Mosaic genome evolution in a recent and rapid avian radiation.

Recent genomic analyses of evolutionary radiations suggest that ancestral or standing genetic variation may facilitate rapid diversification, particularly in cases involving convergence in ecological traits. Likewise, lateral transfer of alleles via hybridization may also facilitate adaptive convergence, but little is known about the role of ancestral variation in examples of explosive diversification that primarily involve the evolution of species recognition traits. Here, we show that genomic regions distinguishing sympatric species in an extraordinary radiation of small finches called munias (genus Lonchura) have phylogenetic histories that are discordant with each other, with the overall pattern of autosomal differentiation among species, and with sex-linked and mitochondrial components of the genome.
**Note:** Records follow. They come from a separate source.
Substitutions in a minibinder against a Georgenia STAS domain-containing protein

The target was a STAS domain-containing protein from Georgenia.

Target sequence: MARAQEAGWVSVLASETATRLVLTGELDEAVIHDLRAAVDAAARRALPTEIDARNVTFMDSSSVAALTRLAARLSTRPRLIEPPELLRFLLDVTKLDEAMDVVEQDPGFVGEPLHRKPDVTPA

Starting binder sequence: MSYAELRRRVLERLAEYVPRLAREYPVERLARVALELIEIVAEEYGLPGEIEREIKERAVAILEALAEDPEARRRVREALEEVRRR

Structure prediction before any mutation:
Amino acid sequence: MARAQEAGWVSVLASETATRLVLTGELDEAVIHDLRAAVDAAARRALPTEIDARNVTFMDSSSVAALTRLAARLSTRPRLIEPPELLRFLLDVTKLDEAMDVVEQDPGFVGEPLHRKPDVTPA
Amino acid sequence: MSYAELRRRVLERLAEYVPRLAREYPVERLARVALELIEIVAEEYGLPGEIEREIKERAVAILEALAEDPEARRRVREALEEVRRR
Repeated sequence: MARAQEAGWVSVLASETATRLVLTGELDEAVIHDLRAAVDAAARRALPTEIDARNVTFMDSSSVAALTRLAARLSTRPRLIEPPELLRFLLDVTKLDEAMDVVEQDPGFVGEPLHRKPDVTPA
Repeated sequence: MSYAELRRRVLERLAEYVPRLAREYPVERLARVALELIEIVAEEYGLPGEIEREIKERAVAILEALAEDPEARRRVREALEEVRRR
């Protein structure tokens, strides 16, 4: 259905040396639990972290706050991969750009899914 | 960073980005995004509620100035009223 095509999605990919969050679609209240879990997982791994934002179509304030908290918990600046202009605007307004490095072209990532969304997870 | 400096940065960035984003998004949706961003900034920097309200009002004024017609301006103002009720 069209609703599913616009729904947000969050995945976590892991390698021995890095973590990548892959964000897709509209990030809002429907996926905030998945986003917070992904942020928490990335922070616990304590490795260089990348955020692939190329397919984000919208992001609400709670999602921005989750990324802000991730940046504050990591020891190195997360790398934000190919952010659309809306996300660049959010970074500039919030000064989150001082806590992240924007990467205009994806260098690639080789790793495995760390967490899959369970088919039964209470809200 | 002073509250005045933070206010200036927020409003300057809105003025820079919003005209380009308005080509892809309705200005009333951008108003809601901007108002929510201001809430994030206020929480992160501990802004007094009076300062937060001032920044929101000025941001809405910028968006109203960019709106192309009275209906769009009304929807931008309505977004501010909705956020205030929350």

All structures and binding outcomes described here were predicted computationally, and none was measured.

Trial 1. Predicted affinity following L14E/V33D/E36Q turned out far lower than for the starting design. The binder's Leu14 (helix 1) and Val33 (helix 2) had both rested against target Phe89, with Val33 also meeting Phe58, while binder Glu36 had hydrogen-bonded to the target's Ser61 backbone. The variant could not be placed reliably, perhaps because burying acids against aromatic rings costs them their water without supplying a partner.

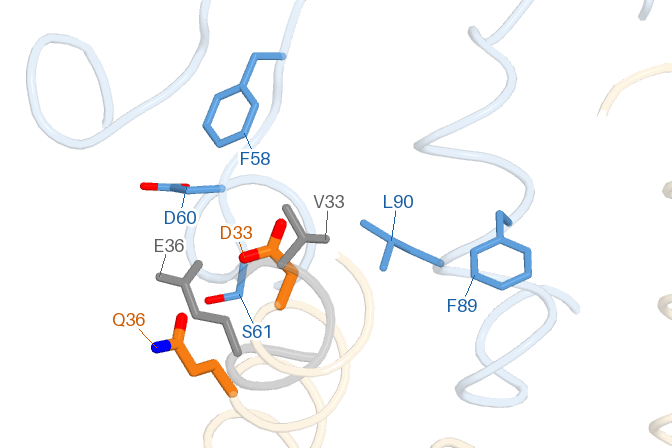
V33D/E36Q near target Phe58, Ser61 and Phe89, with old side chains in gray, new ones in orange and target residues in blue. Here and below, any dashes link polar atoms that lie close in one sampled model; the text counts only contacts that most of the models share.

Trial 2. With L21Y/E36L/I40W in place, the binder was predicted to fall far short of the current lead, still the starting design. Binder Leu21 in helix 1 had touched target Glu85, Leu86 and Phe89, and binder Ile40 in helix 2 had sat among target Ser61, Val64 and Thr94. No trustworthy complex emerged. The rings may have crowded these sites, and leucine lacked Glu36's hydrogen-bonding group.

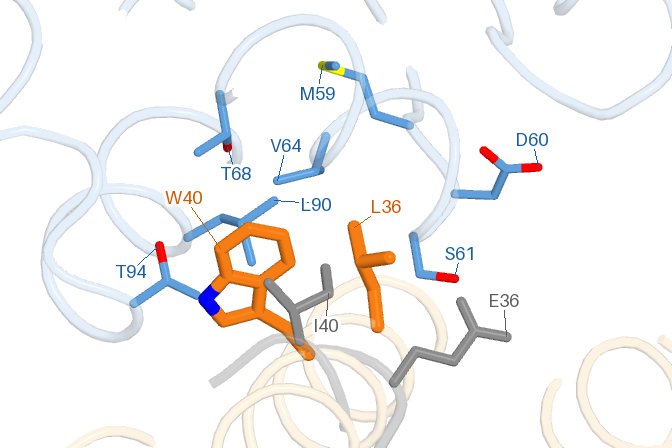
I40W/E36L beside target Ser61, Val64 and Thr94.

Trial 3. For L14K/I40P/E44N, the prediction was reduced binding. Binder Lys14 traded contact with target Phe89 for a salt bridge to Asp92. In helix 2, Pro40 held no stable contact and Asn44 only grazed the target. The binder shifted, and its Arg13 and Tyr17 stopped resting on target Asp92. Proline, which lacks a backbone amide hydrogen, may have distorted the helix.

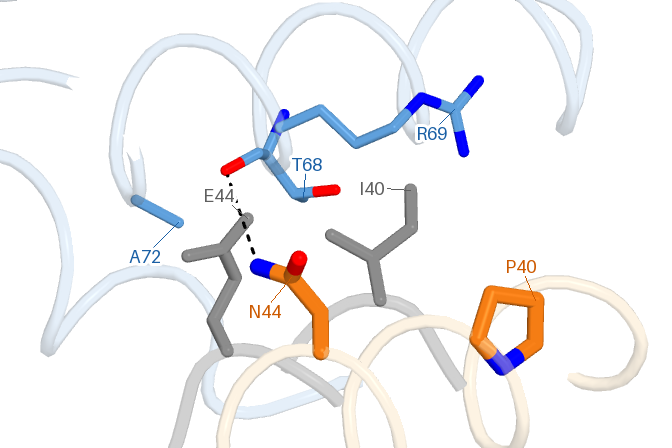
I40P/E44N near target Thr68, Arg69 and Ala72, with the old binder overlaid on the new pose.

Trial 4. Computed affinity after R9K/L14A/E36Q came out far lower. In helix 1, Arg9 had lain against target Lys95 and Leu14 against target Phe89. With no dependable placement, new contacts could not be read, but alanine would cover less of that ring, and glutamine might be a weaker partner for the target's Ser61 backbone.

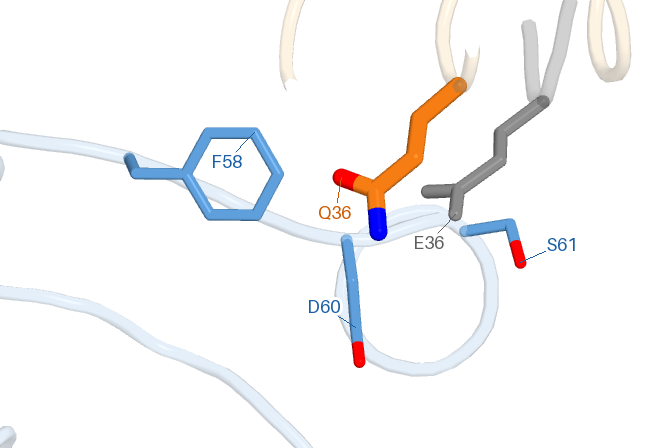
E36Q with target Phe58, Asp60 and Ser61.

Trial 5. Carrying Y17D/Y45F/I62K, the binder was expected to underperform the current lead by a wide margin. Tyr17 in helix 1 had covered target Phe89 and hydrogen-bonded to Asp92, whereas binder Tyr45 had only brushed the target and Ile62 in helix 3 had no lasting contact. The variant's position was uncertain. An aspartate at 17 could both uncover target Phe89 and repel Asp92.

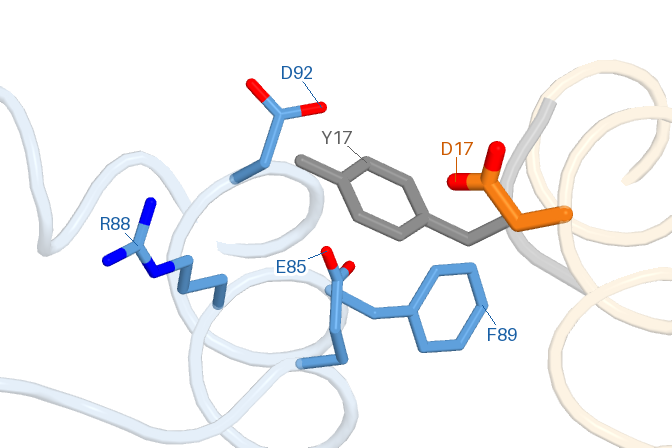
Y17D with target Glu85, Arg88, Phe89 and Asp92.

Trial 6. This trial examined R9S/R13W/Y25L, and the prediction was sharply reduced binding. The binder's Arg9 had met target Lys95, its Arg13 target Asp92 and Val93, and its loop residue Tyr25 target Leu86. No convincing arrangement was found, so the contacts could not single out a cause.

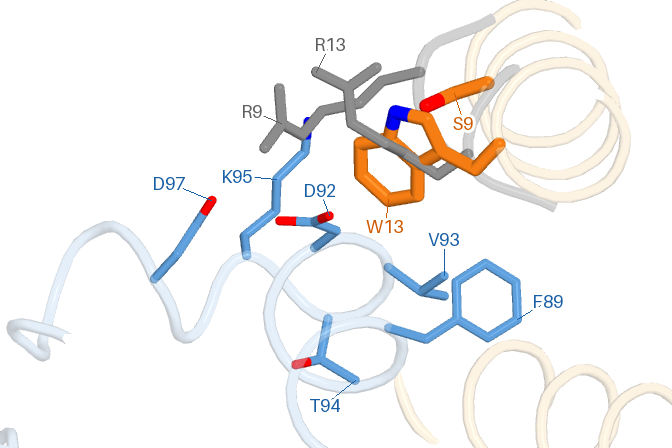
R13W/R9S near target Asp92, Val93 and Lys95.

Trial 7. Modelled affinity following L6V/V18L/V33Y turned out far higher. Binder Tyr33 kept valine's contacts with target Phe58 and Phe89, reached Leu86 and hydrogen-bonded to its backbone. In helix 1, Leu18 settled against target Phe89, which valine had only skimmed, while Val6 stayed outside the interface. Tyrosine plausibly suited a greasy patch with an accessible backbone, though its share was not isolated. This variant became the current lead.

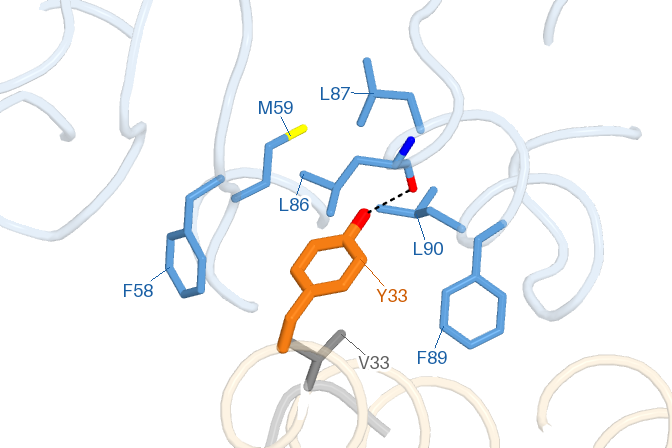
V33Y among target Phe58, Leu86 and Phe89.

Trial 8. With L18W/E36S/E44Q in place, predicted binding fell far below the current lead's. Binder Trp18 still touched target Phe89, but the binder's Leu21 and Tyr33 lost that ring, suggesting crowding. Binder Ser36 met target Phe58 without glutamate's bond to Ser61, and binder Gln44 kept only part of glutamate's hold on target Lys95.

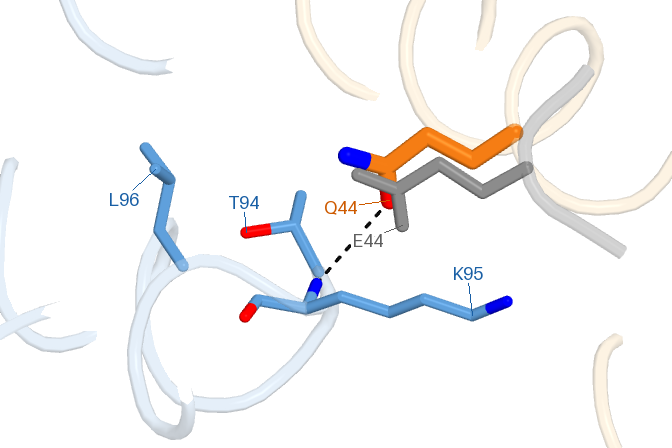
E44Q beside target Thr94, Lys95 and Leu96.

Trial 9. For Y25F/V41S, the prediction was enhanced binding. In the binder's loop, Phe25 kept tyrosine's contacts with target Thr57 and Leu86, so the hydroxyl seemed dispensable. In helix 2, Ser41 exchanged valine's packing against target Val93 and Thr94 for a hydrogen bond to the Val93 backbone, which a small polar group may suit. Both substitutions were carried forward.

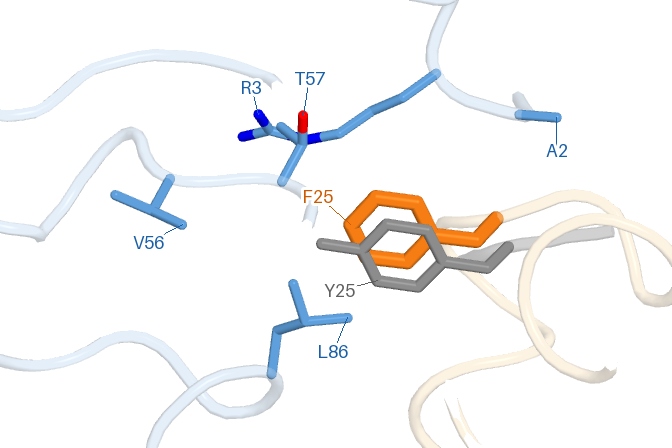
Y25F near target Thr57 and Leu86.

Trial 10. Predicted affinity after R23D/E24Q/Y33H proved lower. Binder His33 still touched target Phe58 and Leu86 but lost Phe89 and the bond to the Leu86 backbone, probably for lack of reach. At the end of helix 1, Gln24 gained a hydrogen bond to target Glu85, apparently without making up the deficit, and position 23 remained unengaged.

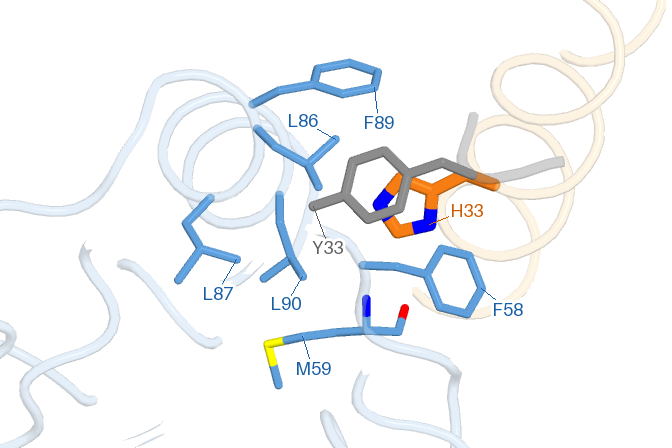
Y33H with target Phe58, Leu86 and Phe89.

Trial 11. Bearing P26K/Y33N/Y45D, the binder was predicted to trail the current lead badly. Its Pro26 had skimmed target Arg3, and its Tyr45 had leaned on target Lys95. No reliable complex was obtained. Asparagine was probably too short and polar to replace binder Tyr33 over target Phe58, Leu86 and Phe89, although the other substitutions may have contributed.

Genome-wide data for 11 species sampled in Australia and Papua New Guinea indicate substantial autosomal introgression between sympatric species, but also identify a limited number of divergent autosomal regions, several of which overlap known colour genes (ASIP, EDN3, IGSF11, KITLG, MC1R and SOX10). Phylogenetic analysis of these outlier regions shows that different munia species have acquired unique combinations of alleles across a relatively small set of phenotypically relevant genes. Our results demonstrate that the recombination of ancestral genetic variation across multiple loci may be an important mechanism for generating phenotypic novelty and diversity.